> [Instructions for the task]: Report all lines of the data below that hold the word "structures".

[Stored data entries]
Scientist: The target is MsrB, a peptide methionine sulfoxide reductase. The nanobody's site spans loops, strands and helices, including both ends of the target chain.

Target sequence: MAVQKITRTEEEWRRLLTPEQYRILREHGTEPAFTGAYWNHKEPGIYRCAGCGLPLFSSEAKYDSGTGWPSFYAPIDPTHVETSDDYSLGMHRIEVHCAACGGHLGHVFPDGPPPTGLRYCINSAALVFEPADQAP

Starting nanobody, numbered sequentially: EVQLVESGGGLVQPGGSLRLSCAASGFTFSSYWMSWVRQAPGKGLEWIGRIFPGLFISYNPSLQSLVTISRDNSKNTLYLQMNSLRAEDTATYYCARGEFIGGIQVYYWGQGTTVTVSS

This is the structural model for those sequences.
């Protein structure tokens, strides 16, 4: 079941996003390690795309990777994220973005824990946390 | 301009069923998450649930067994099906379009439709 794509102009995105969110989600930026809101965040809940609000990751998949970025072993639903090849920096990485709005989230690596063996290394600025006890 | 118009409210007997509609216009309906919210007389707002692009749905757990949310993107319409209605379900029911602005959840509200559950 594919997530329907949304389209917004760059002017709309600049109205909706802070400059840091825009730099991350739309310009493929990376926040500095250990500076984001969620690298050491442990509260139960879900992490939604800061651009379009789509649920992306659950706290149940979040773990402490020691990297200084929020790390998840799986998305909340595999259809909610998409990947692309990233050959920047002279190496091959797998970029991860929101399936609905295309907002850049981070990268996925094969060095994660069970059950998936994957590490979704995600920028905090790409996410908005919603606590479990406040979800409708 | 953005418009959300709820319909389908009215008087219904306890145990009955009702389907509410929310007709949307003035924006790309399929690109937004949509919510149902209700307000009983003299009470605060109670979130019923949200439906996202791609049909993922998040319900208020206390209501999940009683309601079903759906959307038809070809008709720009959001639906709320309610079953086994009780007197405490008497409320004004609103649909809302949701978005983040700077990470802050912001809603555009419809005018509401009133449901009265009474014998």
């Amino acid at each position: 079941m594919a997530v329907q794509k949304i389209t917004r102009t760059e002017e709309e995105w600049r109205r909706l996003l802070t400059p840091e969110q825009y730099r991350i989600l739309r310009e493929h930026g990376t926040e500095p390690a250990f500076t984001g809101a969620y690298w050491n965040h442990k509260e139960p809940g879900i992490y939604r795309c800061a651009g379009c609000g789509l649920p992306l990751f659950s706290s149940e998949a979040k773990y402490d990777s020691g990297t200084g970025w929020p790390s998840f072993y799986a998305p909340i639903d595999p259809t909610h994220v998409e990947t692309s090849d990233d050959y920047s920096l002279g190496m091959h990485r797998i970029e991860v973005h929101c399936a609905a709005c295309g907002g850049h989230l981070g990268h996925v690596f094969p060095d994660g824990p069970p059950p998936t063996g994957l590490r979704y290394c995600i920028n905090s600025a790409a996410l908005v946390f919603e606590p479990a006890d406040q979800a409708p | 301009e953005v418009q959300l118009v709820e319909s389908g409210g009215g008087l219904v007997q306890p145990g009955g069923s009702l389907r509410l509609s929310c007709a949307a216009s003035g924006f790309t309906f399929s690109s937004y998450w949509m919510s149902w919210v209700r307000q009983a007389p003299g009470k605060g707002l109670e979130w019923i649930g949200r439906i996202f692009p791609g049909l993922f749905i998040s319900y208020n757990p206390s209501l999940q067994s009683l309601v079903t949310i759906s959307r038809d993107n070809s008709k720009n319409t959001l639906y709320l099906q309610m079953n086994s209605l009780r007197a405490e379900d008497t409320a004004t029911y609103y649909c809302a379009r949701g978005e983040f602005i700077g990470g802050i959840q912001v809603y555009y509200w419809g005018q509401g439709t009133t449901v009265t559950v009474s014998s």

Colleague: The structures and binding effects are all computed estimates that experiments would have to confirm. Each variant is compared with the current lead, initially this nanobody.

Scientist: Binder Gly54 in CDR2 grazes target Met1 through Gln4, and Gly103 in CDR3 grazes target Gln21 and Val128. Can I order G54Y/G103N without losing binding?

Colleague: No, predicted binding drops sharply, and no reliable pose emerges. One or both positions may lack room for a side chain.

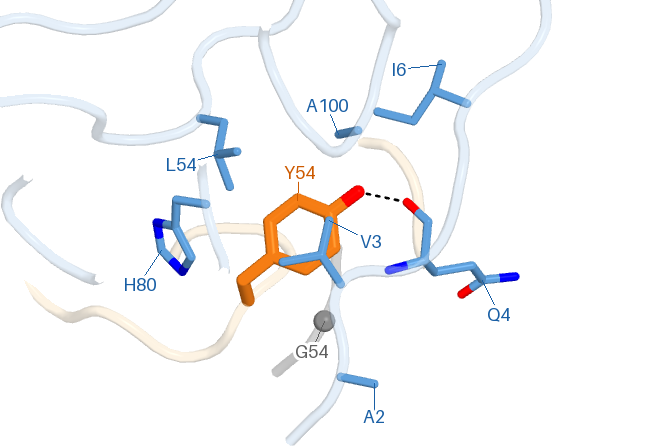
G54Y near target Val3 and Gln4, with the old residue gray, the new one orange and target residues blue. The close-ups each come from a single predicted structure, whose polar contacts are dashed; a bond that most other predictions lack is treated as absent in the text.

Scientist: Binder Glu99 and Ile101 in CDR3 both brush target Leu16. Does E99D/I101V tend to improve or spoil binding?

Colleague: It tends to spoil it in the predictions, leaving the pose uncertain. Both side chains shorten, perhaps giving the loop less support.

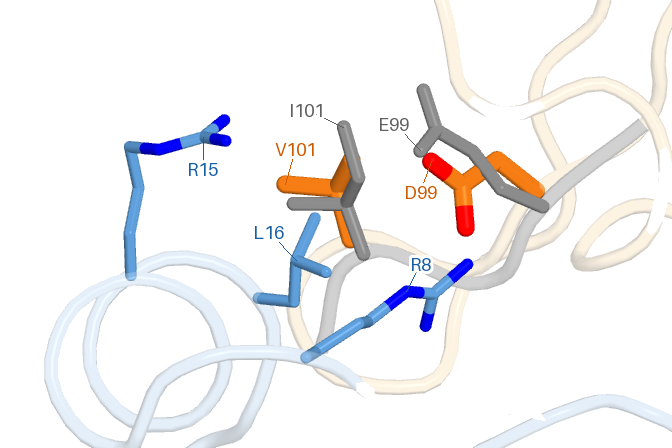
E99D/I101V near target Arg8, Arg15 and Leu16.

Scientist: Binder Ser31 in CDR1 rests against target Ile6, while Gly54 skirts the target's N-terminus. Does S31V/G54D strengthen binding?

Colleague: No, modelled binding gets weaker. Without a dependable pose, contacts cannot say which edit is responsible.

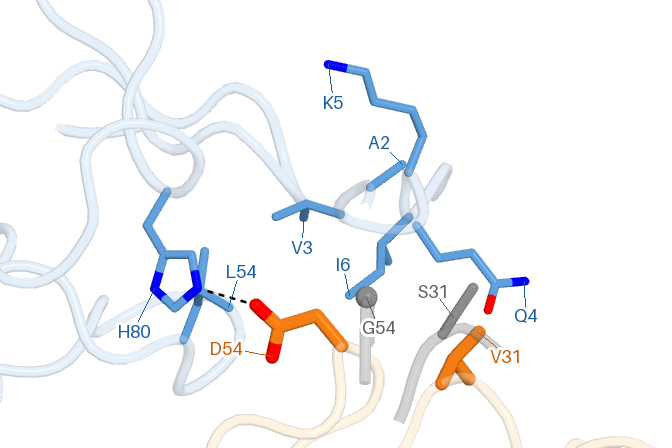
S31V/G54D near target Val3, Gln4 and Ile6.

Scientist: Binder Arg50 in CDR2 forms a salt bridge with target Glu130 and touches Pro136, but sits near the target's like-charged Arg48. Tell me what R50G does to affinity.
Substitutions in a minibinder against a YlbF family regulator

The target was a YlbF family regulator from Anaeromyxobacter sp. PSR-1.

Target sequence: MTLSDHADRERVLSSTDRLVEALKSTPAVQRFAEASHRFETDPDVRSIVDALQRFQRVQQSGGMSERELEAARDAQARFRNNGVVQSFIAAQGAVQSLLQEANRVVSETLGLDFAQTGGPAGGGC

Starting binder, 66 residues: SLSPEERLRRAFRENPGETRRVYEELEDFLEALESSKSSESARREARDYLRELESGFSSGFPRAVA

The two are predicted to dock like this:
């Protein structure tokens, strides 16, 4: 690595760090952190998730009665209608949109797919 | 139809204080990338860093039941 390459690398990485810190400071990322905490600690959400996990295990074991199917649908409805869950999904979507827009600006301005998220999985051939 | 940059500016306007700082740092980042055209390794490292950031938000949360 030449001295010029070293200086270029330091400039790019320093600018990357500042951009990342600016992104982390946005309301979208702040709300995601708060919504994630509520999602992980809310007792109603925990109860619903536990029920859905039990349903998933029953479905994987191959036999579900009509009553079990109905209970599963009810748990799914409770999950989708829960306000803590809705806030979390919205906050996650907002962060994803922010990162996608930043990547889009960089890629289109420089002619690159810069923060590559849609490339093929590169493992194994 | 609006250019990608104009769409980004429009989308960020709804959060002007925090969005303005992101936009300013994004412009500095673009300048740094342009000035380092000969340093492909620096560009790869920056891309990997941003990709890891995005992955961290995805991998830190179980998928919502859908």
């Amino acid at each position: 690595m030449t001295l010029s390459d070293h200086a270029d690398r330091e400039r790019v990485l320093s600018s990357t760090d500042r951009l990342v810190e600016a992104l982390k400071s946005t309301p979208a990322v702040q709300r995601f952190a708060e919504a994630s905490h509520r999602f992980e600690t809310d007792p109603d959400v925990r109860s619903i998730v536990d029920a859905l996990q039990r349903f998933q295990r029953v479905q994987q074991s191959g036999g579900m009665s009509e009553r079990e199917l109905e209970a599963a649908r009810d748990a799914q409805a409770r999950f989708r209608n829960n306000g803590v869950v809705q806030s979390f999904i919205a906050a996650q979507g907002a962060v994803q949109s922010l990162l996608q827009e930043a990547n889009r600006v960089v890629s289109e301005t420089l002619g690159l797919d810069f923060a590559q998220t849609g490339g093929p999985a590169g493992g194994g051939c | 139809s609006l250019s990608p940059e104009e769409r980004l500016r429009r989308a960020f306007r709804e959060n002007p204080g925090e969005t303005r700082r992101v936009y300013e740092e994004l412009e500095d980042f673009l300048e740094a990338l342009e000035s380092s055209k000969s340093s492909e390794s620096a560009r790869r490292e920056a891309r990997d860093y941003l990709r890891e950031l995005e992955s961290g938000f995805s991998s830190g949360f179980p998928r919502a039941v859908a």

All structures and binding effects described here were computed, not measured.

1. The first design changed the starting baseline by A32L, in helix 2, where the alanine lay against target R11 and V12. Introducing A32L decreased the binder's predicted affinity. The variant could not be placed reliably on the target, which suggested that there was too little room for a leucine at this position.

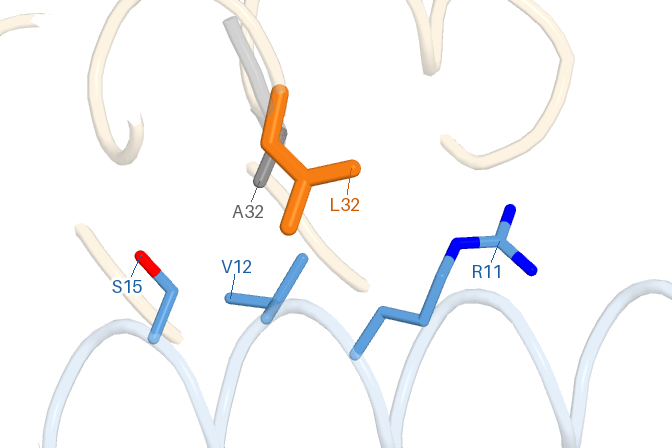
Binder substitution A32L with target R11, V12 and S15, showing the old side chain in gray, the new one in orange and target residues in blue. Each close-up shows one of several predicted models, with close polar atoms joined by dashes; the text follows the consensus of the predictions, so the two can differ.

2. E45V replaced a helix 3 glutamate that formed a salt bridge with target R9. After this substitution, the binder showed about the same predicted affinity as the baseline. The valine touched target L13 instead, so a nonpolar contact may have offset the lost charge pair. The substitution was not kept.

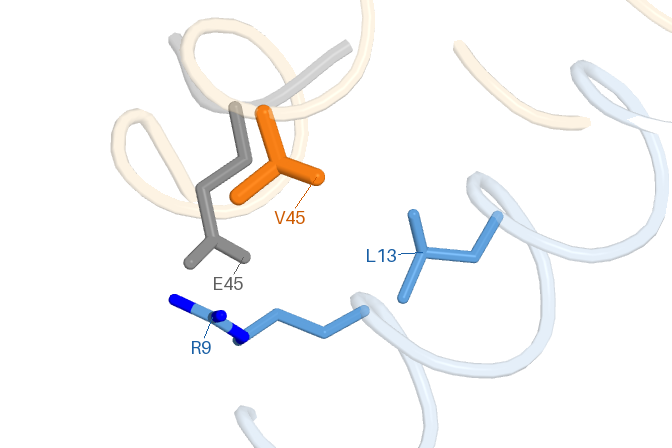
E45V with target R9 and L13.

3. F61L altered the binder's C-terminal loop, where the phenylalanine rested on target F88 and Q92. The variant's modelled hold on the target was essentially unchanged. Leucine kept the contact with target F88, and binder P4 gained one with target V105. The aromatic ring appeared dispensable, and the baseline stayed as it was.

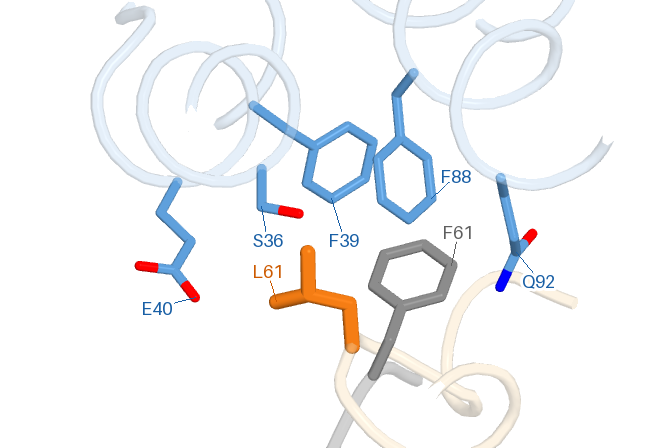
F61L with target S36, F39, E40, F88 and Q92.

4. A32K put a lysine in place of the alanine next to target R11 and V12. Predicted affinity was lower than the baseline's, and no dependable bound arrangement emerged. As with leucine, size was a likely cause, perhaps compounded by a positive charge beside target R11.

> [Expected answer]:
Colleague: The structures and binding effects are all computed estimates that experiments would have to confirm. Each variant is compared with the current lead, initially this nanobody.
All structures and binding effects described here were computed, not measured.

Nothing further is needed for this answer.